Delphinidae typically dive to maximum depths of a few hundred meters and feed mainly on fish or small invertebrates that live in the upper layers of the water column (Jefferson et al.,2008). On the contrary, Ziphiidae are mainly teuthophagous, feed principally upon meso- or bathy-pelagic cephalopods, and therefore, have to dive to great depths. For example, Tyack et al. (2006), for the con-familiar Z. cavirostris and M. densirostris, observed a maximum depth of 1888 m for the former, and of 1251 m for the latter. In both species, descents were faster than ascents, and the angle to the surface varied between 60° and 83° in both directions. A higher BMD at the center of the rostrum in Ziphiidae could possibly function as a ballast (Reidenberg,2007), displacing forward their center of gravity and helping these animals to rapidly reach deep foraging grounds. Delphinidae, which instead dive to a maximum of few hundred meters, would not need such a ballast. Notably, de Buffrènil and Casinos (1995) pointed out that beaked whales have a very low relative weight of the whole skeleton (2.37%), lower than most cetaceans (3.5%–5%). This, together with the higher BMD in the centre of the rostrum of Ziphiidae, could bring about an unbalancing forward, facilitating a passive sinking during the angular descent. MacLeod (2002) emphasized that the beaked whale genus Hyperoodon, able to reach depths of more than 1400 m, lacks mesorostral ossification. However, we do not know whether the rostrum of the genus Hyperoodon has a BMD distribution pattern like Ziphiidae analyzed here, and this could be the aim of a future study.
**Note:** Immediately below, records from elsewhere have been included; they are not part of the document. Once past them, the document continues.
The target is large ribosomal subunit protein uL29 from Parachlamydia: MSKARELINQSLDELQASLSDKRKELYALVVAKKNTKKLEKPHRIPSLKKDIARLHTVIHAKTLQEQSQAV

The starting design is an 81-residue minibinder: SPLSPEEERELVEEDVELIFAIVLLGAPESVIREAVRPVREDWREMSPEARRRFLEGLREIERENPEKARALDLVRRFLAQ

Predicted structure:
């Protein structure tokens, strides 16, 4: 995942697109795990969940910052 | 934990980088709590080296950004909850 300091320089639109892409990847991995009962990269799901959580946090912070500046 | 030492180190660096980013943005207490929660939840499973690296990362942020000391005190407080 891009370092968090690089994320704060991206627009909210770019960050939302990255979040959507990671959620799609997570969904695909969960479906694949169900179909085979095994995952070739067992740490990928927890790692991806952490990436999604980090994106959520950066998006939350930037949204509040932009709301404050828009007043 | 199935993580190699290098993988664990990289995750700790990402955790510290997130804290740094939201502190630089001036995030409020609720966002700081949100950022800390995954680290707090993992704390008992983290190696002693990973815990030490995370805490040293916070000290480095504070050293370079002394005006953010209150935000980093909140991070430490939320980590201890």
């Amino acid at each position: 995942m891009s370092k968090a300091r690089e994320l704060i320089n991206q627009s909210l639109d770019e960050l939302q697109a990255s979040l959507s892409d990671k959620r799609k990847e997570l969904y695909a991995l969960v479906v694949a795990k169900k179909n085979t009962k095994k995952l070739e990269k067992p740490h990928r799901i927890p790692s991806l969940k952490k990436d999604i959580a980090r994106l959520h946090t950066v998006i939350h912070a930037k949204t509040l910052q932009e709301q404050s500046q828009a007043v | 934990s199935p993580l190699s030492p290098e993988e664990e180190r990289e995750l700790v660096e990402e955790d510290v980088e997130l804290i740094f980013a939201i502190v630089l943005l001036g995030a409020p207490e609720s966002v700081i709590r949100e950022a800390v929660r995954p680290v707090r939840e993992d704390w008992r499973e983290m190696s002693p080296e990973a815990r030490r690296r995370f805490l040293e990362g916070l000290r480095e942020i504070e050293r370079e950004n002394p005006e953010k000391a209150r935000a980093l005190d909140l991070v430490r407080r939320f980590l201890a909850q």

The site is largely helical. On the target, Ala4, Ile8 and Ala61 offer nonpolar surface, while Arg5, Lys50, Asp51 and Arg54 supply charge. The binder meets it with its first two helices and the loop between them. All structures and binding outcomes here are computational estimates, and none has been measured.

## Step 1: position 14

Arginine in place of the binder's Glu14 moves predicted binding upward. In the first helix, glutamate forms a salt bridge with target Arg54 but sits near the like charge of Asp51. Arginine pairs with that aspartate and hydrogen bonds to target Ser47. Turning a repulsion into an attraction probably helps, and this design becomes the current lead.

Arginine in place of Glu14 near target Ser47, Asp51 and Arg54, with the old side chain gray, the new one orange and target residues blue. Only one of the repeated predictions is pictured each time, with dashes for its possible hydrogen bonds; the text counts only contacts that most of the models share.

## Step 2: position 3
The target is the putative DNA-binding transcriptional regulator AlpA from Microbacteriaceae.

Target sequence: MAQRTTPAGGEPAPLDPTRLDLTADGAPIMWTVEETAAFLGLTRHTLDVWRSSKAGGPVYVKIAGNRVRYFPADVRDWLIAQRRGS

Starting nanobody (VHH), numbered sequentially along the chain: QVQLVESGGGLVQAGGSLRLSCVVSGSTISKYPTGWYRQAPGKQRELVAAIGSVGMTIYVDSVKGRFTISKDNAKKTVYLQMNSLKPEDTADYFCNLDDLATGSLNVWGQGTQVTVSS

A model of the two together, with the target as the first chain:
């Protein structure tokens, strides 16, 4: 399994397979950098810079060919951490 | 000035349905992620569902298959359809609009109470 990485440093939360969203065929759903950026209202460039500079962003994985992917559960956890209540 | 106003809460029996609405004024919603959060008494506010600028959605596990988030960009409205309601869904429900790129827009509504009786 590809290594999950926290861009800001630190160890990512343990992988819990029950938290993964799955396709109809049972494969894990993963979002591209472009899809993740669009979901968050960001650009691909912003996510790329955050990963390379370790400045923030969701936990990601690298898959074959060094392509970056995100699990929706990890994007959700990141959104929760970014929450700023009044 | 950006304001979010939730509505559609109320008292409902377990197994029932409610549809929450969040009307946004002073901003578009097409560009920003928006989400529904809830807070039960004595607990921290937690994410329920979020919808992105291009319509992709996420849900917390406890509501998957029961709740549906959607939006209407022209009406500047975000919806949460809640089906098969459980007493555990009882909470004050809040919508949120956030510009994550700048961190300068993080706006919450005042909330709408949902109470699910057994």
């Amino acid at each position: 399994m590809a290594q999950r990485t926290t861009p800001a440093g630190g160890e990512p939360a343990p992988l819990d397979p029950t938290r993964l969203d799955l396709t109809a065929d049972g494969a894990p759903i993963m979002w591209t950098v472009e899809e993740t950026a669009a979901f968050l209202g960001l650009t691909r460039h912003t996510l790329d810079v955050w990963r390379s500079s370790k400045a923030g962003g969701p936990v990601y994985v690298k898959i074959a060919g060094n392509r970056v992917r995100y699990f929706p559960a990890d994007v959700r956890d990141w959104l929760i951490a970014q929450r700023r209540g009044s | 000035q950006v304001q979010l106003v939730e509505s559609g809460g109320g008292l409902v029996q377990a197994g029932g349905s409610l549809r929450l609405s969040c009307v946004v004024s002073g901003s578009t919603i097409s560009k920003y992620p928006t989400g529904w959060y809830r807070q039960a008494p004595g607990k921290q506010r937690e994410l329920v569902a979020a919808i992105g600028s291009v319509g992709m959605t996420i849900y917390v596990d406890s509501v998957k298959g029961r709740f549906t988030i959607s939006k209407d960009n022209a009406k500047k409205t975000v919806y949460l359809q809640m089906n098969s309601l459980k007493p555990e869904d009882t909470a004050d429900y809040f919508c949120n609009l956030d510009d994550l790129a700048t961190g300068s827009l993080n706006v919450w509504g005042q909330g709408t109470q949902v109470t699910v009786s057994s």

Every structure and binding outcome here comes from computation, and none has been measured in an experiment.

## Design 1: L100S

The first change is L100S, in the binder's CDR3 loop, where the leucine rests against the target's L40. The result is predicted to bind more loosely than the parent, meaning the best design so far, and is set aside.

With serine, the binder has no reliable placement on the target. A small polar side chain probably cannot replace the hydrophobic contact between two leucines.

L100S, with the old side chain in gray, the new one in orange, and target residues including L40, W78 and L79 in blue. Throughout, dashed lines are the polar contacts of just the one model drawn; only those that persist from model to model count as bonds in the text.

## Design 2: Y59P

In conclusion, we consider that the diversity in the pattern of bone density distribution that we report here in the two toothed whale families may be related to other structural traits that set them apart. Delphinidae and Ziphiidae seem to share a very similar organization of the facial muscles, a fact that does not account for different BMD patterns. The peculiar modalities of intra-specific aggressive interactions and the diving patterns may be relevant for the evolution of diverse distribution of calcium salts in the rostrum. Our results do not allow us to state positively which factor most influenced the shape and the bony structure of the face. However, a higher BMD in the center of the rostrum of beaked whales could serve both as protection during clashes with rivals and as ballast to aid deep diving. Future broader studies could ascertain whether other Ziphiidae (including large members of the genera Hyperoodon and Berardius) show the same bone density pattern as the con-familiars, thus possibly further supporting one or more of the hypotheses presented here. Another aspect to be cleared concerns the possible sexual dimorphism of the BMD patterns: the data we gathered are not sufficient to state clearly whether gender affects or not the BMD pattern. Future studies could further investigate this issue, besides possible relationships with teeth position or length/thickness of the rostrum, relying on a higher number of specimens belonging to both families.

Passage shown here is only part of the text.